Ottemperanza a sentenza del giudice del lavoro su Carta docente (TAR Sicilia n. 1163 del 24.04.2026)
Principi di diritto (Massima)
Nel giudizio di ottemperanza, il ricorso è accolto quando risultano provati il passaggio in giudicato del titolo azionato e l’inutile decorso del termine di cui all’art. 14, comma 1, del d.l. n. 669/1996, decorrente dalla notifica del titolo stesso. Il giudice amministrativo ordina all’amministrazione di provvedere al pagamento integrale delle spettanze entro un termine perentorio. In caso di inerzia, nomina commissario ad acta il dirigente della struttura ministeriale competente, con facoltà di delega, escludendo il compenso quando l’ausiliario appartenga al medesimo plesso amministrativo debitore, per la natura onnicomprensiva della retribuzione dirigenziale. La sospensione condizionale non è configurabile nel giudizio di ottemperanza: l’esecuzione è dovuta e ogni ritardo è fonte di responsabilità amministrativa.
Il Fatto
Il ricorrente ha adito il giudice amministrativo per ottenere l’ottemperanza alla sentenza con cui il giudice del lavoro aveva accertato il suo diritto a usufruire del beneficio economico annuo di € 500,00 per la Carta elettronica per l’aggiornamento e la formazione del personale docente, per gli anni scolastici 2021/2022, 2022/2023 e 2023/2024. Il giudice aveva condannato l’amministrazione al pagamento di € 1.500,00, oltre interessi dal dovuto al saldo.
Non essendo stata data esecuzione al titolo, il ricorrente ha promosso il giudizio di ottemperanza nei confronti del Ministero dell’Istruzione e del Merito, costituitosi in giudizio.

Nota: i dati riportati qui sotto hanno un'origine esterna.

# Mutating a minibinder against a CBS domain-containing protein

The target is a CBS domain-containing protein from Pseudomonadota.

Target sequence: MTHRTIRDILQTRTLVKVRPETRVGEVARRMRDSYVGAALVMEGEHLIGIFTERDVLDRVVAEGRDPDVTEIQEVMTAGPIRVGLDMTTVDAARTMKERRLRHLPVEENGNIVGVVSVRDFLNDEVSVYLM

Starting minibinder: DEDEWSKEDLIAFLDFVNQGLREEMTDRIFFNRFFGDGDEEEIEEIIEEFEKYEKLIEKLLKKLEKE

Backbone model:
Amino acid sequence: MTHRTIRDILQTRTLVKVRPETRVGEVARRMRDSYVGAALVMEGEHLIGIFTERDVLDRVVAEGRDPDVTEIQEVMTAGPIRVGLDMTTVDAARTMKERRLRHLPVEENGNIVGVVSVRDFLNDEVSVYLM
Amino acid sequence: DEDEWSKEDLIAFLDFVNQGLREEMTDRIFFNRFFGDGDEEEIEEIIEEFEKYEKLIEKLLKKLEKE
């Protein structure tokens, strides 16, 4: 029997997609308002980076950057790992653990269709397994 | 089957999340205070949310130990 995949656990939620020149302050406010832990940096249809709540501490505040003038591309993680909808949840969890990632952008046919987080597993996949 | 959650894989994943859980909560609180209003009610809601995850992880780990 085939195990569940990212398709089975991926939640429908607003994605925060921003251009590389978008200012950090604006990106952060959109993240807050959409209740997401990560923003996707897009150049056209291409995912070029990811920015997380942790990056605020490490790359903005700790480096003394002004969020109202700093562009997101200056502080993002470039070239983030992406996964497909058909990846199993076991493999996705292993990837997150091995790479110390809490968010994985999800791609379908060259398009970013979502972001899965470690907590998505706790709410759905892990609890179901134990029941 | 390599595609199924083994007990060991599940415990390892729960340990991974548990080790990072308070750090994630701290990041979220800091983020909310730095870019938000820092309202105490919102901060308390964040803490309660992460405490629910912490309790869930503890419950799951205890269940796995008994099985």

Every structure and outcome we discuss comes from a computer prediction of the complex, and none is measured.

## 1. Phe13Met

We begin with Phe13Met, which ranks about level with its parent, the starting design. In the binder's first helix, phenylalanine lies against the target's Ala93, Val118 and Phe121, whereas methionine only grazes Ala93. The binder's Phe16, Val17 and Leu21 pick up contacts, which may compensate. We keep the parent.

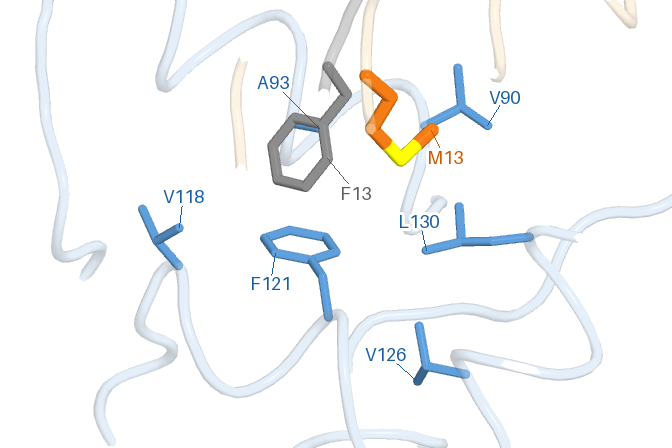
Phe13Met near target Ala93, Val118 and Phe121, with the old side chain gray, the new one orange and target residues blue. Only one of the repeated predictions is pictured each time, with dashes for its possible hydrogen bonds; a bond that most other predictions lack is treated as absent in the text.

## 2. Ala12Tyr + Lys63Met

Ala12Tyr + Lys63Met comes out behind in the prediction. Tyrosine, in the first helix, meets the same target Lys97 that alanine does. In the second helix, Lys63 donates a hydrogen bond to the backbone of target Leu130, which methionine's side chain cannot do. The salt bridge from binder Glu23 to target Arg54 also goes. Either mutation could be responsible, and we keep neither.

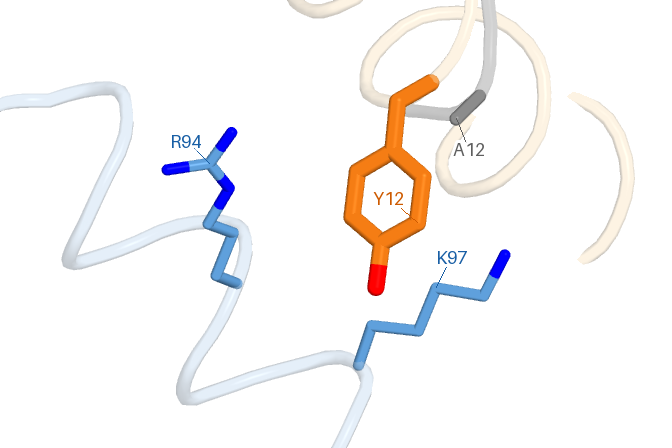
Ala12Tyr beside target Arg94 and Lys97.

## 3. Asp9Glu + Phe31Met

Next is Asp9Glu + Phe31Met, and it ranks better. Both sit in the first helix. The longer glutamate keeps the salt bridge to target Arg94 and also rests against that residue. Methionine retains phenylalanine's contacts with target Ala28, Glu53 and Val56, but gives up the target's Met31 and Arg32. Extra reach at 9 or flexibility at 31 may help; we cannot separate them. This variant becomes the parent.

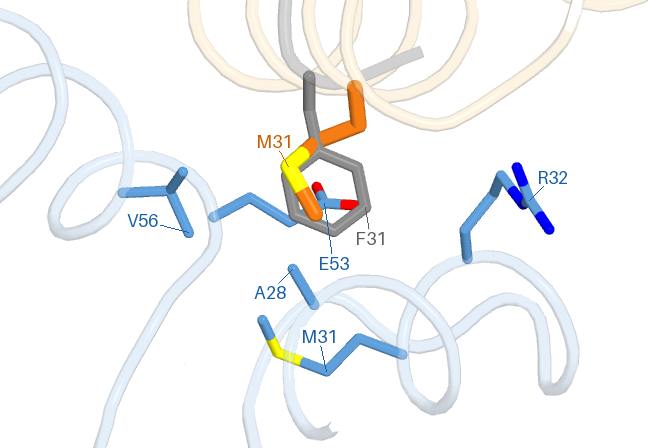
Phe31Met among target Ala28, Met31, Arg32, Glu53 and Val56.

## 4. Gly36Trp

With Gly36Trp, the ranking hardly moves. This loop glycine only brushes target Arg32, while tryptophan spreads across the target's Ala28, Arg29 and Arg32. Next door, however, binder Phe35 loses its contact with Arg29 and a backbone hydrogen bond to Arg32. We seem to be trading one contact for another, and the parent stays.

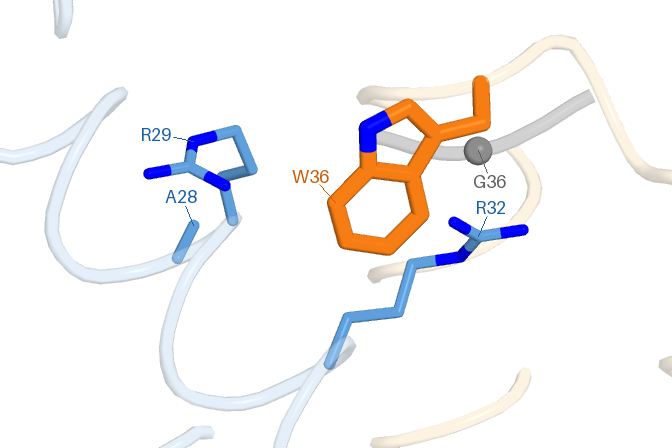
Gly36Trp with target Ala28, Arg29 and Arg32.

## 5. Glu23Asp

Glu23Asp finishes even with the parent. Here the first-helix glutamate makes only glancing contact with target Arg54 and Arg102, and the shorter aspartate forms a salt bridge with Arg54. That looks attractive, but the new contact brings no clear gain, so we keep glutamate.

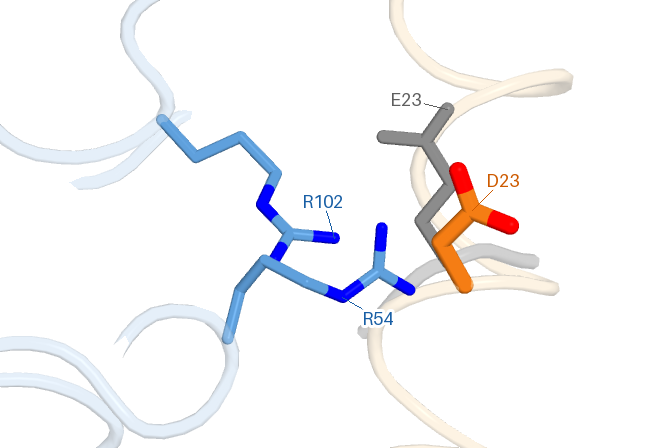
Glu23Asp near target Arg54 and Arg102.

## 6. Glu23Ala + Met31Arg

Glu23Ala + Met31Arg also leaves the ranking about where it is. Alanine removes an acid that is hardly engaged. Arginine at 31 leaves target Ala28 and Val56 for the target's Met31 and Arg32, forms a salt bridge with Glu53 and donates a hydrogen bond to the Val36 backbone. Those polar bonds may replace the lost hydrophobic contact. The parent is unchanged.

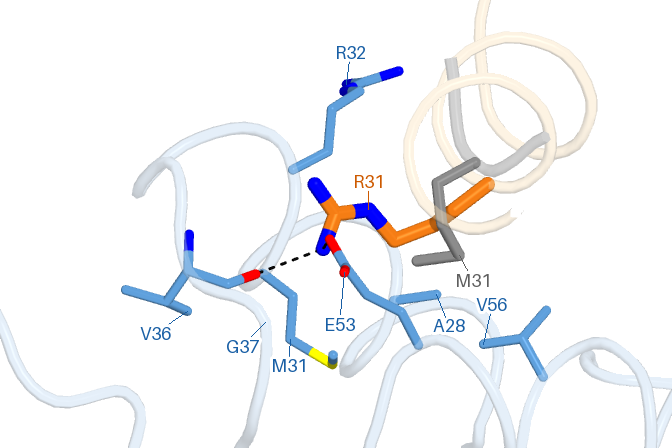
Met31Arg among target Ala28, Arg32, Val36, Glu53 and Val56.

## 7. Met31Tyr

La causa è stata decisa in camera di consiglio.
La Motivazione della Corte
Il collegio ha innanzitutto escluso la rilevanza della nota depositata dalla parte il giorno precedente l’udienza, rilevandone la tardività e la non operatività, nelle udienze in presenza, della norma dell’art. 13-quater disp. att. c.p.a..
Nel merito, il Tribunale ha verificato la sussistenza dei presupposti di cui all’art. 114 c.p.a., avuto riguardo al passaggio in giudicato della sentenza, attestato agli atti, e all’inutile decorso del termine di sessanta giorni di cui all’art. 14, comma 1, del d.l. n. 669/1996, decorrente dalla notifica del titolo, di cui è stata fornita prova.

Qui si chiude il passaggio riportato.